一股微弱的电流声从他体内传出,像是某种启动信号。
“你疯了!”林夏怒吼。
沈墨寒嘴角渗出血,却笑了。
“我本来就是疯子。”他说。
他抬起那只完好的左手,轻轻擦过她的脸颊。
“对不起,林夏。”
然后,他的眼睛闭上了。
林夏愣住了。
她不敢相信,这个男人真的就这么放弃了。
雨还在下。
但她已经顾不上悲伤。
救护车里的女人正在挣扎,试图挣脱束缚。
林夏冲上去,一把扯开她身上的绑带。
女人剧烈咳嗽,脸上露出痛苦的表情。
“你是谁?”林夏问。
女人喘息着,声音断断续续:“我是……苏遥的女儿……周婉……”
林夏心头一震。
周婉?
她记得这个名字。
那是当年参与“白鹭计划”的科学家之一。
“你爸呢?”她急切地问。
周婉摇摇头,眼中泛起泪光:“他……死了。在他发现‘白鹭计划’真相的时候……他们杀了他。
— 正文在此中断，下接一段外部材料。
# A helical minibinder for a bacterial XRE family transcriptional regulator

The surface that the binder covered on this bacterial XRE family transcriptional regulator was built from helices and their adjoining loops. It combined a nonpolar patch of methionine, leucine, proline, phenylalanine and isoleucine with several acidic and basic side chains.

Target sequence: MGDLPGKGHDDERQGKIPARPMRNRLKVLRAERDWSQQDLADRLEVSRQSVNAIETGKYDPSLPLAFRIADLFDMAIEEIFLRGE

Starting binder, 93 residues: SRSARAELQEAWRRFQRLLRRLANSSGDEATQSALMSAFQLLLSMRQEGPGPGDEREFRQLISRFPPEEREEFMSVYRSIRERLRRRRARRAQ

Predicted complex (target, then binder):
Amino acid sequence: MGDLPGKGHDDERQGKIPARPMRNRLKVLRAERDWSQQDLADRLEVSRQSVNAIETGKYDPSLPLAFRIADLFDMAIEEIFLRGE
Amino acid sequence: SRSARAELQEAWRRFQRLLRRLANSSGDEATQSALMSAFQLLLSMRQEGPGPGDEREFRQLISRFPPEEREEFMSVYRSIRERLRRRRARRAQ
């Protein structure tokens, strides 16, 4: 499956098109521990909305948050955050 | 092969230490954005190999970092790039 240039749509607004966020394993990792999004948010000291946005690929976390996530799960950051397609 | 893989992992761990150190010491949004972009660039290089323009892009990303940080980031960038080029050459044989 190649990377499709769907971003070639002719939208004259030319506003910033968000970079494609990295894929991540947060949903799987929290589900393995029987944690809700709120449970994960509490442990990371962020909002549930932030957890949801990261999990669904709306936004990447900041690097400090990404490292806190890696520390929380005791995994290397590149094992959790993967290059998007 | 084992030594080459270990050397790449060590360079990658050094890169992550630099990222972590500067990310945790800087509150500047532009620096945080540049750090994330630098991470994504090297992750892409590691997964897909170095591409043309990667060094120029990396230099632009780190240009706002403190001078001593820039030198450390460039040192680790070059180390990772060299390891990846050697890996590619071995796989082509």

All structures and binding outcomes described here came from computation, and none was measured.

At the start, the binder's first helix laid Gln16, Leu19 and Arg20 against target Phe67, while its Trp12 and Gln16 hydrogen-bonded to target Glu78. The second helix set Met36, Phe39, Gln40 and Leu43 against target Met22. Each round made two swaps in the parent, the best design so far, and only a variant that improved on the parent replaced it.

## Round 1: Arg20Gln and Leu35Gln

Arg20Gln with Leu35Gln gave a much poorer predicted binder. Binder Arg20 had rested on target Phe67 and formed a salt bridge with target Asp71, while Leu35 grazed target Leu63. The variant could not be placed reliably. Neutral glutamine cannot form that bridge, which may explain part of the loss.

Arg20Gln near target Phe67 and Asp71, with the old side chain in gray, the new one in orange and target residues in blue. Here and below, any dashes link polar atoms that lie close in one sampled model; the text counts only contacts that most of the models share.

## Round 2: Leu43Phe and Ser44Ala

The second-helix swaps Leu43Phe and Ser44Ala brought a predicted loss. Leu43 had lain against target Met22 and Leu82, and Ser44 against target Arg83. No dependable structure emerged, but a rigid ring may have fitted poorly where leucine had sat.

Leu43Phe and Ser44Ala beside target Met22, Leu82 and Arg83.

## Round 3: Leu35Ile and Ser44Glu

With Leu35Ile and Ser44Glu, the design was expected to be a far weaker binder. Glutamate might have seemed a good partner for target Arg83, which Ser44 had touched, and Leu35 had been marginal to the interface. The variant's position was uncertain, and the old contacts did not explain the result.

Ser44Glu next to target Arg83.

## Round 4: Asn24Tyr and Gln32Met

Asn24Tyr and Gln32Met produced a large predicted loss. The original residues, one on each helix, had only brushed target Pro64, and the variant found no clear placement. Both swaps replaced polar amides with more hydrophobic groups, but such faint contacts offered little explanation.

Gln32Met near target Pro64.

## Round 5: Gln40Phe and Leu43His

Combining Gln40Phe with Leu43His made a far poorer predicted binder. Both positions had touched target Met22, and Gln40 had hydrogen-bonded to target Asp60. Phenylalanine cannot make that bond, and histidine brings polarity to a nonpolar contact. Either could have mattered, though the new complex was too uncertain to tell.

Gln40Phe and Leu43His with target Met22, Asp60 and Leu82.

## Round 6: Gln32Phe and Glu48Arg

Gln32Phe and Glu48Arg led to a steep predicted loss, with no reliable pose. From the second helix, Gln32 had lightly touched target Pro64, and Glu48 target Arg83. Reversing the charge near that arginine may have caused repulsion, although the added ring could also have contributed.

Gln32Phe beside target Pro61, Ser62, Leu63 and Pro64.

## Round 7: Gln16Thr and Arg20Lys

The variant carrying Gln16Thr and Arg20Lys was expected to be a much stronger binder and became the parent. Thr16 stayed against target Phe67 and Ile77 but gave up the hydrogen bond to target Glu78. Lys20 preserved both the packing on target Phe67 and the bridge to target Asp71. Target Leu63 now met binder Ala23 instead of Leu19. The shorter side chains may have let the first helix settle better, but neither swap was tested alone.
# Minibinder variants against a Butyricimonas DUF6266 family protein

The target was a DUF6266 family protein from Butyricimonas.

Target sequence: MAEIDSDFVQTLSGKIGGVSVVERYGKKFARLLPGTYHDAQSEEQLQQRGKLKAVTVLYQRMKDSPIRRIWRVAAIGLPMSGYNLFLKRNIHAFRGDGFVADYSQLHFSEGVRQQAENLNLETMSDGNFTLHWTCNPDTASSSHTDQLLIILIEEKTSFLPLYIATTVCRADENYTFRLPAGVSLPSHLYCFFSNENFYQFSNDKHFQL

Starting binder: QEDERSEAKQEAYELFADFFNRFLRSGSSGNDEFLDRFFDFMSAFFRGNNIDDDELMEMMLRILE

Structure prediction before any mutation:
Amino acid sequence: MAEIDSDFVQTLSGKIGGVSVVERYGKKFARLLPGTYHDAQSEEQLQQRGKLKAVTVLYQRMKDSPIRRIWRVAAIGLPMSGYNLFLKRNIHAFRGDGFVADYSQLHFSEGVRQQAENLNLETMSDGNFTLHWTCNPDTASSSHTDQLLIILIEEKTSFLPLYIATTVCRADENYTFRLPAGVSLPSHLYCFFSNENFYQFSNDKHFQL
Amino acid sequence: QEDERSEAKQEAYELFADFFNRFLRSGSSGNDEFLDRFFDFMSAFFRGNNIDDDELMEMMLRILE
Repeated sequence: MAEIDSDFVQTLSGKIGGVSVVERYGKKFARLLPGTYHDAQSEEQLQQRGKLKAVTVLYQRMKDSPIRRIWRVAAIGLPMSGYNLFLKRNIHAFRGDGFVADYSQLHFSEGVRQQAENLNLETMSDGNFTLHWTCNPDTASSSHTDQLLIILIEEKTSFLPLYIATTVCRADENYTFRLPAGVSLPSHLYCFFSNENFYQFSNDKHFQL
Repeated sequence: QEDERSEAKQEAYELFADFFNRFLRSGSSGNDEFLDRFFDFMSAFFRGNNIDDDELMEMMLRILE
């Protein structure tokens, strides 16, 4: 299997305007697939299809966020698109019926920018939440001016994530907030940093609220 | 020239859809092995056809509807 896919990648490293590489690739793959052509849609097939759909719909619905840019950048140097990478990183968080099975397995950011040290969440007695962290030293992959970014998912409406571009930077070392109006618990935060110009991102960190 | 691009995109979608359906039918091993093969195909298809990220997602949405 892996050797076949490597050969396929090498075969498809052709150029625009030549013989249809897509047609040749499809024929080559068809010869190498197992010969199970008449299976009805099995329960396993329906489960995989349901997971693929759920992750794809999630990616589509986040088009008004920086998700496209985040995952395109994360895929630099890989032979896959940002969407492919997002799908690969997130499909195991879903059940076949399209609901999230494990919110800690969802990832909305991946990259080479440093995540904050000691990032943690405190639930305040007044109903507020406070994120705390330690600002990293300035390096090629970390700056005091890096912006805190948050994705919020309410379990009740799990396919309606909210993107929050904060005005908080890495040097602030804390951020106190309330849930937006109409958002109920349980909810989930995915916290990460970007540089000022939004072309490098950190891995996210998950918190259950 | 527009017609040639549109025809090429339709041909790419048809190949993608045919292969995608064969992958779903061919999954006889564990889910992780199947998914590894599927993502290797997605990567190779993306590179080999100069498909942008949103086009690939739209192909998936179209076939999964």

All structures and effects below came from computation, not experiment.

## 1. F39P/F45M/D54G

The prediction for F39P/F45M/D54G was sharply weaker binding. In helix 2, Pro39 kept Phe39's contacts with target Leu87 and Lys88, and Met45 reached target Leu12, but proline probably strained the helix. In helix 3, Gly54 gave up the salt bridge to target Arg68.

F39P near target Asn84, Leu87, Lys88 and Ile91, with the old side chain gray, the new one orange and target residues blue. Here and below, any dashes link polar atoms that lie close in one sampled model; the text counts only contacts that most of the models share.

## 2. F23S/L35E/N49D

”
林夏沉默了。
她终于明白,为什么沈墨寒要清除她的记忆。
因为他知道,一旦她想起这些,就再也无法回头。
“我们得走。”她说。
周婉点头。
林夏搀扶着她站起身,准备离开。
但就在这时,沈墨寒的手突然抓住她的脚踝。
他还没死。
“记住……”他的声音虚弱得几乎听不见,“别相信任何人……包括……你自己。”
说完,他的手松开了。
林夏站在原地,久久不动。
她不知道该哭还是该笑。
她曾经以为自己了解沈墨寒。
可现在她才意识到,她从来就没有真正了解过他。
“林夏。”周婉轻声叫她,“我们必须走了。”
林夏点点头。
她最后看了沈墨寒一眼,转身拖着周婉往黑暗中走去。
雨,还在下。
远处,火光映红了半边天。
慕清欢的尸体还在那片废墟中躺着。
林夏的眼眶湿润了。
但她没有回头。
她知道,自己必须继续走下去。
为了母亲。
为了父亲。
也为了沈墨寒未说完的那句话。
“别相信任何人……包括你自己。”
这句话像一根刺,扎进她心里。
她终于明白,这场游戏远没有结束。
她只是刚刚踏入真正的战场。
救护车警笛声渐渐消失在雨夜中。
而林夏,带着周婉,走进了一条她从未踏足过的黑暗小巷。
巷口挂着一块锈迹斑斑的牌子:
“第三精神病院”。
林夏的鞋底碾过碎玻璃,发出细碎的响声。周婉的呼吸喷在她脖颈上,带着发烧的热度。
她们刚拐进巷口,身后传来皮卡急刹的声音。
往里跑!林夏拽着周婉往深处冲。
巷子里弥漫着霉味和尿骚味。墙角堆满生锈的医疗器械,像某种畸形生物的骸骨。周婉的脚步踉跄,每一步都踩在湿滑的青苔上。
撑住!林夏扶住她肩膀。
周婉突然剧烈咳嗽,手指抠住林夏的手臂。林夏能感觉到她指甲几乎要嵌进肉里。
远处传来脚步声,至少三人。
林夏推开一扇虚掩的铁门,拉着周婉躲进去。门后是间废弃的诊室,消毒水的气味刺鼻。窗帘破烂,月光漏进来照在墙上——全是密密麻麻的病人编号。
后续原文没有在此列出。